▸ Problem statement:
All lines containing the string "beside" must be copied from the entries.

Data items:
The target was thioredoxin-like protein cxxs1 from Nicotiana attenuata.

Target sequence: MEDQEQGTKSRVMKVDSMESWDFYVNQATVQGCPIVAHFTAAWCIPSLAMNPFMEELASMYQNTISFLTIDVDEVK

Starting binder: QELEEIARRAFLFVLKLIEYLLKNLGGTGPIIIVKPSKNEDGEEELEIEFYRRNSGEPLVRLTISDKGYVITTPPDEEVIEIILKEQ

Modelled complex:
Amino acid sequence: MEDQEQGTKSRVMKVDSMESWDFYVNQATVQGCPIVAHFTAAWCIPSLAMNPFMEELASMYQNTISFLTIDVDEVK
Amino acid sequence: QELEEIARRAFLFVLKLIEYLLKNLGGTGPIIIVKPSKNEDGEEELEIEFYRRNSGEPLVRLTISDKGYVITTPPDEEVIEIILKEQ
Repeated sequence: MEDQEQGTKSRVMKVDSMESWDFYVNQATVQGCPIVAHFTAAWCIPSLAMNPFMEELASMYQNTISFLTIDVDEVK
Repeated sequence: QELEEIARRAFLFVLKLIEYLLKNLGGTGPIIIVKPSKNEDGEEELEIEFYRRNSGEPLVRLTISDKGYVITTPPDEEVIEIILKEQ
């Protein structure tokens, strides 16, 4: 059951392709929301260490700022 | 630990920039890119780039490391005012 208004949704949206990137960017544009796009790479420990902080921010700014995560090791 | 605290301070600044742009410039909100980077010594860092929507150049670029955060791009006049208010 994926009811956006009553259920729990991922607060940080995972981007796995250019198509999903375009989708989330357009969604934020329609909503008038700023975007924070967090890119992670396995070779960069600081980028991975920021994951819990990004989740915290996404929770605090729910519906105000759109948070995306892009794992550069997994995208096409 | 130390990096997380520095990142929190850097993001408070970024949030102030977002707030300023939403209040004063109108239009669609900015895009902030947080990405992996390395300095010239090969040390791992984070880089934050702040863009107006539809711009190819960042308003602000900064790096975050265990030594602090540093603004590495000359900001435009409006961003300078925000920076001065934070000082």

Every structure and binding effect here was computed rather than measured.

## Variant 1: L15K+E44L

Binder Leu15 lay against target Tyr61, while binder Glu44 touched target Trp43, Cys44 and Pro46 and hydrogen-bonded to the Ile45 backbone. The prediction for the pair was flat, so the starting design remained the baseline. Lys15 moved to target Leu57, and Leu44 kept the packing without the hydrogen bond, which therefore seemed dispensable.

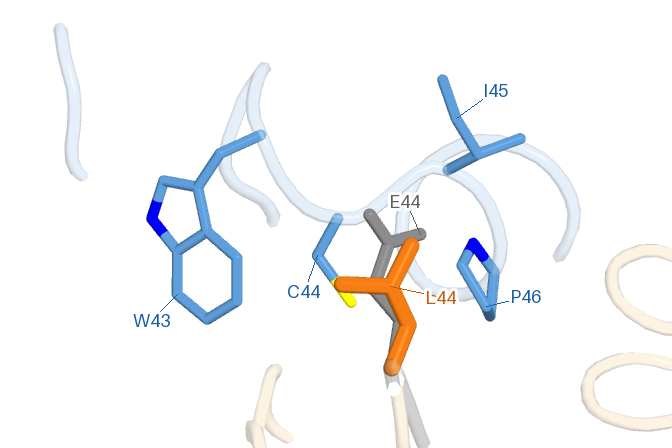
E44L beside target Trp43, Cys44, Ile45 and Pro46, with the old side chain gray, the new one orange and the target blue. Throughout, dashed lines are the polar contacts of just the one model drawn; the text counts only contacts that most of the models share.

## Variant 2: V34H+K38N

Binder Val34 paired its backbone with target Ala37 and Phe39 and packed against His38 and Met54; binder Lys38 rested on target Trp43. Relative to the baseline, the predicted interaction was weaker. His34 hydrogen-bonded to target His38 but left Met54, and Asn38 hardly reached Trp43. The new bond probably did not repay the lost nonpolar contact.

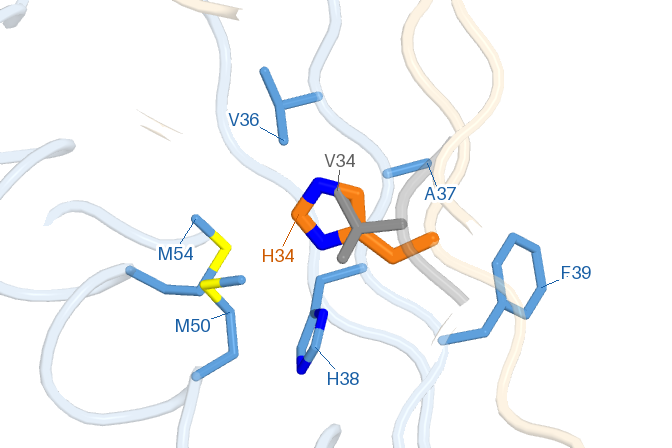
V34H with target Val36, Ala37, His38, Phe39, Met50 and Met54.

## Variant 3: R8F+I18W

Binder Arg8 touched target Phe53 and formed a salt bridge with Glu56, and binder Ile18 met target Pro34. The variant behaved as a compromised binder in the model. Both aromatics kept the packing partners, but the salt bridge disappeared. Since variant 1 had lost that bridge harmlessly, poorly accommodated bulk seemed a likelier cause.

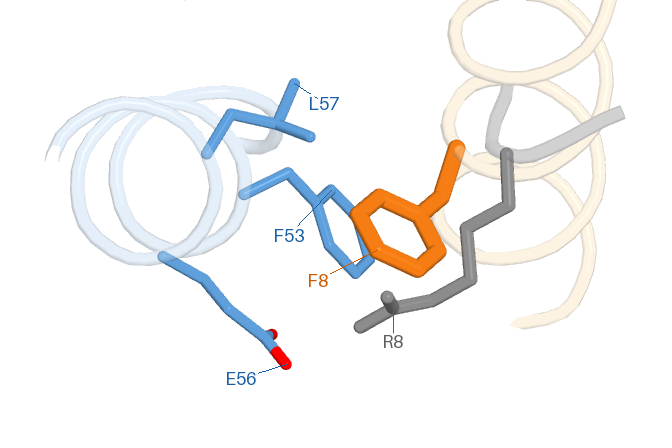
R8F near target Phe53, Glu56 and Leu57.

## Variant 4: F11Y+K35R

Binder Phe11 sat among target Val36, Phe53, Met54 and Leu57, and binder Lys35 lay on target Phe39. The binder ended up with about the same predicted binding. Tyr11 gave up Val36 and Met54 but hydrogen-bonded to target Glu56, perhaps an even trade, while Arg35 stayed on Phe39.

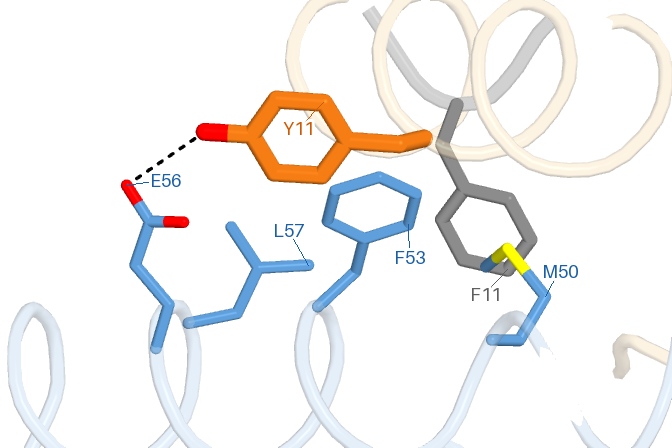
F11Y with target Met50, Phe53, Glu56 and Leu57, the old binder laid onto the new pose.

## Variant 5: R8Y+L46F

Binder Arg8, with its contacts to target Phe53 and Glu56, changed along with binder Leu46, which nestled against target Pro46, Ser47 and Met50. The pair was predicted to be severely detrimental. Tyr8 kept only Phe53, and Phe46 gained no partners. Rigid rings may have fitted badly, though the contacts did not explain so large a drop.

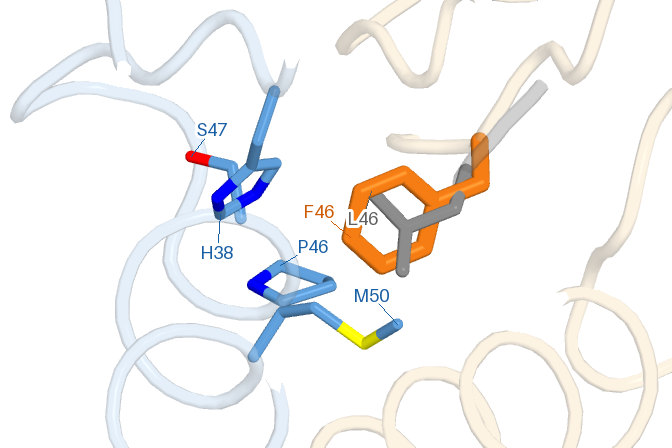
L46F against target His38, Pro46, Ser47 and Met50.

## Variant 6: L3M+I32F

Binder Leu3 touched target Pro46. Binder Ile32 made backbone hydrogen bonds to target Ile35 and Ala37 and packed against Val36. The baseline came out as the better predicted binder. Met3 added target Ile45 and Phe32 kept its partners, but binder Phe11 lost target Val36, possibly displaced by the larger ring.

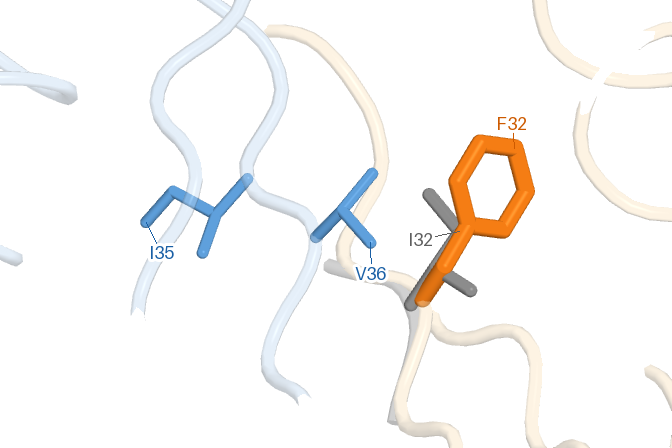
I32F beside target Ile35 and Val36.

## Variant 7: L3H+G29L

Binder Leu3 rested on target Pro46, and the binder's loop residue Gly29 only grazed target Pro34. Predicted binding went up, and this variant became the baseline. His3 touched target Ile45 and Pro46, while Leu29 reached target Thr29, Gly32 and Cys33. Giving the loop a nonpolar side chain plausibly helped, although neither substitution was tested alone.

▸ Response below:
E44L beside target Trp43, Cys44, Ile45 and Pro46, with the old side chain gray, the new one orange and the target blue. Throughout, dashed lines are the polar contacts of just the one model drawn; the text counts only contacts that most of the models share.
I32F beside target Ile35 and Val36.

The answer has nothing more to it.